En 1563, cuando se coloca la primera piedra de El Escorial, Michelangelo Buonarroti tiene ya ochenta y ocho años. Morirá al año siguiente, en 1564. Está entonces completamente absorbido por las obras de la Basílica de San Pedro del Vaticano, convertido ya en una figura casi institucional, más cercana al mito que a la gestión directa de una obra de nueva planta, territorial y total como la que Felipe II proyecta en la sierra de Guadarrama. La posibilidad de contar en España con Miguel Ángel no es realista, ni siquiera como gesto simbólico a la altura de los últimos días de Leonardo da Vinci en la corte de Francisco I de Francia.
Felipe II no podía contar con Michelangelo, pero sí podía aspirar a algo quizá más eficaz: contar con la transmisión viva de su método. Aquí aparece la figura estratégica de Juan Bautista de Toledo. No tanto un “discípulo” del maestro, tampoco como un simple ayudante, sino un hombre de absoluta confianza técnica, formado en el corazón de las grandes obras pontificias.

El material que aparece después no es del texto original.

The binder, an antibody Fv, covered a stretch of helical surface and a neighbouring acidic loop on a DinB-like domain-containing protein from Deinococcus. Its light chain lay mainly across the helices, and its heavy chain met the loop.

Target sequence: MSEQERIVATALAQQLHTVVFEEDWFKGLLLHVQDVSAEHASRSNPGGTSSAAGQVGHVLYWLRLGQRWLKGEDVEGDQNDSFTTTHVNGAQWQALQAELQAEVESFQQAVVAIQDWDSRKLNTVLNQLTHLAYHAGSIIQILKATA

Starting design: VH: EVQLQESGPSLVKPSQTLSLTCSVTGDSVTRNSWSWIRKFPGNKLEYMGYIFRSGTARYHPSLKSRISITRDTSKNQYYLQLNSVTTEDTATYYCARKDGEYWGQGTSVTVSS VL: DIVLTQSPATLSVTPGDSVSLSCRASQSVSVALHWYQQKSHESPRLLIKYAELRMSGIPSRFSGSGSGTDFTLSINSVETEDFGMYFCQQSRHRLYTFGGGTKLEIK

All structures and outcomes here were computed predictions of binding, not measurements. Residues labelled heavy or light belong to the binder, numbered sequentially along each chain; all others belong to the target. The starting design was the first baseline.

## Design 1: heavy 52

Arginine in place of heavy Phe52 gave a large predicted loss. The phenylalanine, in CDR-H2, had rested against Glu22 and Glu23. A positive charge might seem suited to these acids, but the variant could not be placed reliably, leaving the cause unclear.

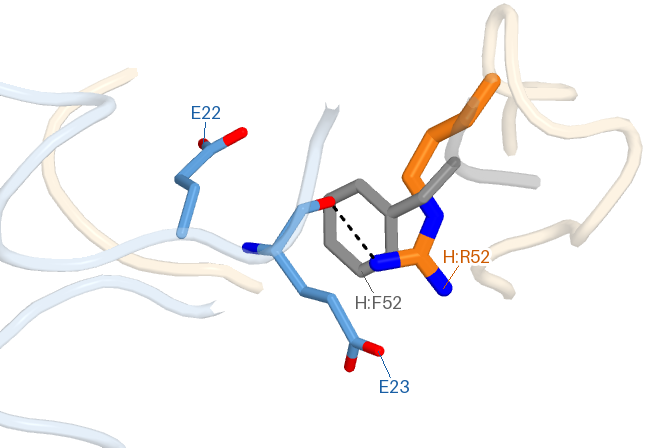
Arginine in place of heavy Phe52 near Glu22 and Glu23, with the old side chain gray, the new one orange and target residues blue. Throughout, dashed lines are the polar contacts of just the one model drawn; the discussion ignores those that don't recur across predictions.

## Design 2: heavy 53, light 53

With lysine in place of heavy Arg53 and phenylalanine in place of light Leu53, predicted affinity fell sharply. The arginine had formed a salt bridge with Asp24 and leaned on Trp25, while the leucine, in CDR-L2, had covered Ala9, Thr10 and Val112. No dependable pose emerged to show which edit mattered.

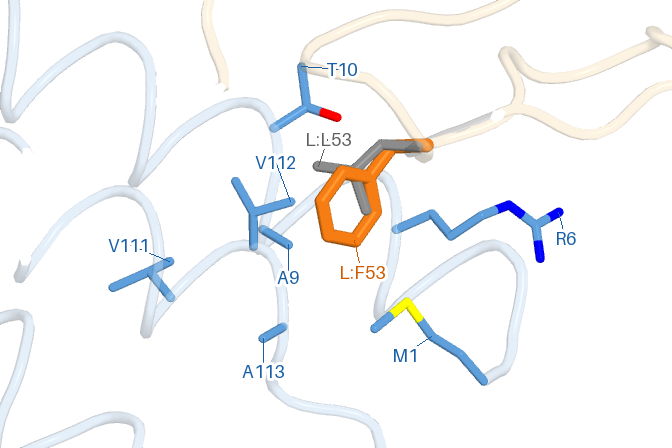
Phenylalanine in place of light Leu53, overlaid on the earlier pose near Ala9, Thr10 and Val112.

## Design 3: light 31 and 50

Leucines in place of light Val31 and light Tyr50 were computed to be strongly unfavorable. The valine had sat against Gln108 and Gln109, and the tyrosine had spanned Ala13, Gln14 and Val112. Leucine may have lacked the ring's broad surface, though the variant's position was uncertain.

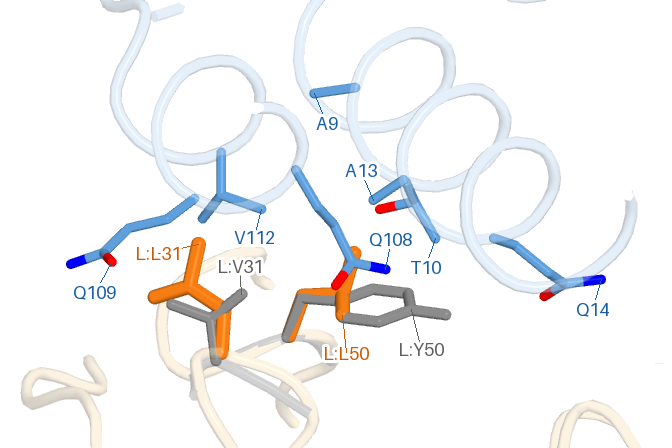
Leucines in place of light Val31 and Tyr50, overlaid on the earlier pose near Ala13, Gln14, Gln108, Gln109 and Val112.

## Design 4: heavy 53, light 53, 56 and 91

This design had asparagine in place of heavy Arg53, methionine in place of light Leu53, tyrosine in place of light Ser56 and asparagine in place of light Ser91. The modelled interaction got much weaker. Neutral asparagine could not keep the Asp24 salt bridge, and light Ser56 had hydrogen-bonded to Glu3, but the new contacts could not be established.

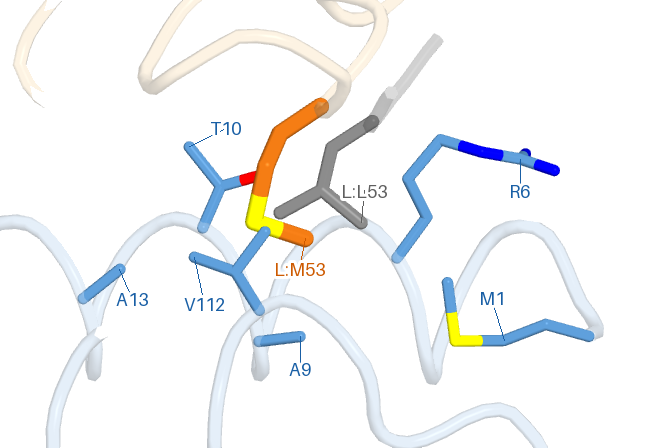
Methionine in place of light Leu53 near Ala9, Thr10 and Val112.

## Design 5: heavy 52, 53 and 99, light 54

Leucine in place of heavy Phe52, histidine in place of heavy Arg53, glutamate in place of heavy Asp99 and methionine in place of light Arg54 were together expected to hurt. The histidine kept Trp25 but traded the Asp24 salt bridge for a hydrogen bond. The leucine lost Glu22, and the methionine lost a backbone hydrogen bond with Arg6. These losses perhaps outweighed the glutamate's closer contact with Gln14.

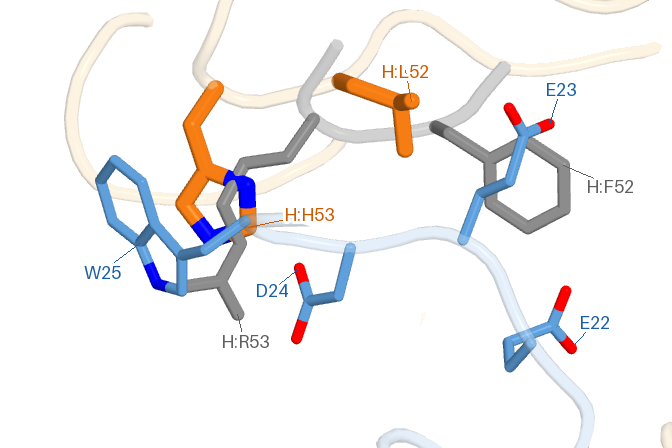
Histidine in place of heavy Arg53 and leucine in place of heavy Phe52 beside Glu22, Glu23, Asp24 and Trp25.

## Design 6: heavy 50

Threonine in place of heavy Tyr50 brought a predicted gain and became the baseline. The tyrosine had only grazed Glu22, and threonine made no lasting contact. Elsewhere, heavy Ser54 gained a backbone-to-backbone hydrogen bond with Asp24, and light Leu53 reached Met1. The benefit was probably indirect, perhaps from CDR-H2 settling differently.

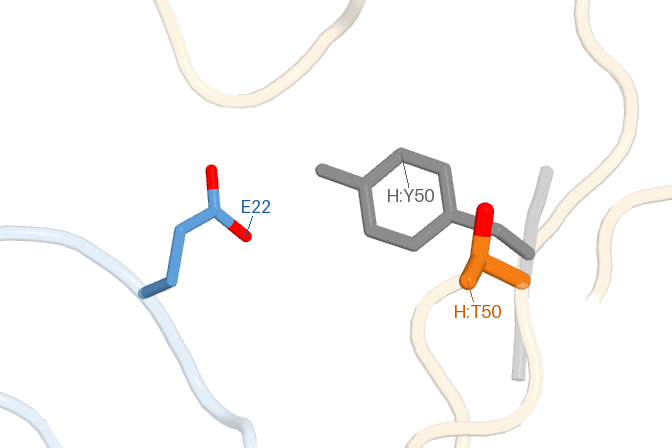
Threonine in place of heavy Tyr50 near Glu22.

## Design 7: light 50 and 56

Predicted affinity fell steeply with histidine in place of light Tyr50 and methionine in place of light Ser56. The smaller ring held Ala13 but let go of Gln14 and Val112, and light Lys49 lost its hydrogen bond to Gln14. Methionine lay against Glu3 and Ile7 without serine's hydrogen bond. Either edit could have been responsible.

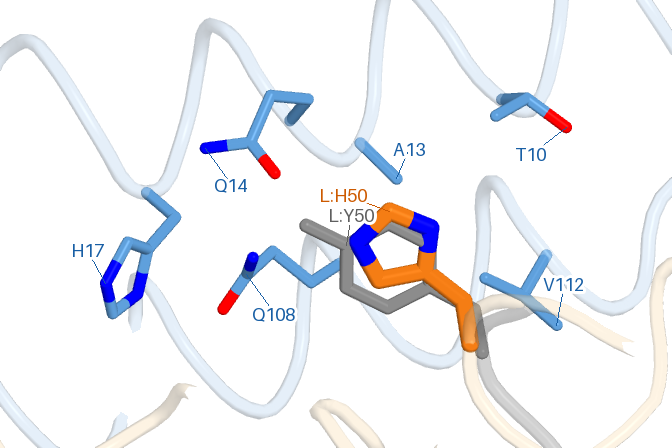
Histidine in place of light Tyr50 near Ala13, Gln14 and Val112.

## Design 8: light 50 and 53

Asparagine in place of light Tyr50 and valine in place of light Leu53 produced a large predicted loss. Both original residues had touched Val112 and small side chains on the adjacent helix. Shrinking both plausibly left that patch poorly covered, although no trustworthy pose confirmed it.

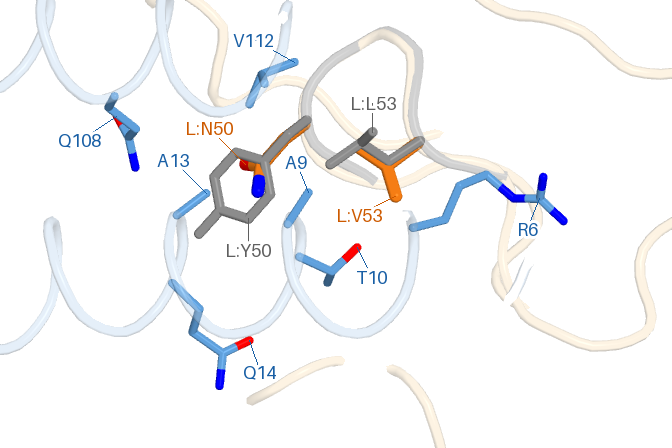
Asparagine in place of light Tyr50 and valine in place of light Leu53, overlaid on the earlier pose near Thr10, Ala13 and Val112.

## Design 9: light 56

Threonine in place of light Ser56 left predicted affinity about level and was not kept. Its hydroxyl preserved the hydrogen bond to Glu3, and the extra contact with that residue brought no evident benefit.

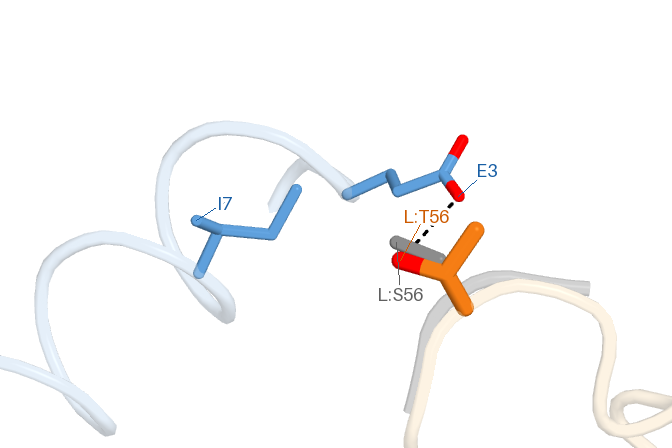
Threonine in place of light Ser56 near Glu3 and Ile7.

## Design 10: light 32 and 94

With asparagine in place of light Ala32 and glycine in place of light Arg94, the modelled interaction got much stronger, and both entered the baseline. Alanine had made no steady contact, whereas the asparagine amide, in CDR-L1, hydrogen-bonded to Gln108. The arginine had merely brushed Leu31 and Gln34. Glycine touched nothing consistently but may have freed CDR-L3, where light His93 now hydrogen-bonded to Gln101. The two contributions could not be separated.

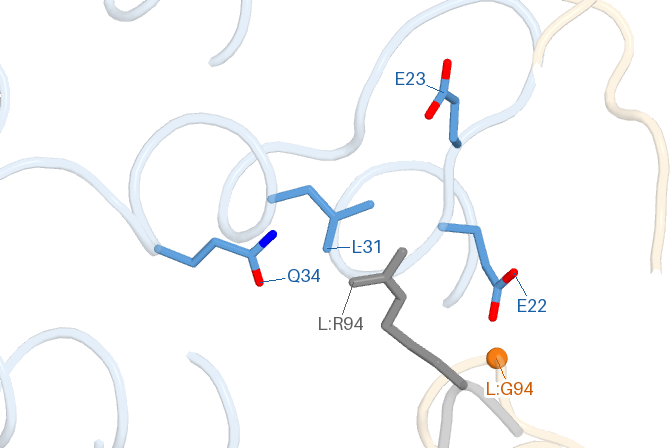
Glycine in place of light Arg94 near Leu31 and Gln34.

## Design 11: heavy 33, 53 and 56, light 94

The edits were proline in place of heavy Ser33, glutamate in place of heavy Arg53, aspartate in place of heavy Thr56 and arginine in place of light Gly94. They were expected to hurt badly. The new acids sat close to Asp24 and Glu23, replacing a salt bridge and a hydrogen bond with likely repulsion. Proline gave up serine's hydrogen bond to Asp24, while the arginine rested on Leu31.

Juan Bautista era conocido en Italia como Giovanni Battista de Alfonsis, nombre bajo el cual trabajó en el entorno inmediato de Miguel Ángel y de Antonio da Sangallo el Joven. La identidad entre ambos nombres no es solo documental: las fuentes señalan incluso la coincidencia de caligrafía, lo que refuerza la idea de una continuidad profesional y operativa más allá de la cuestión nominal.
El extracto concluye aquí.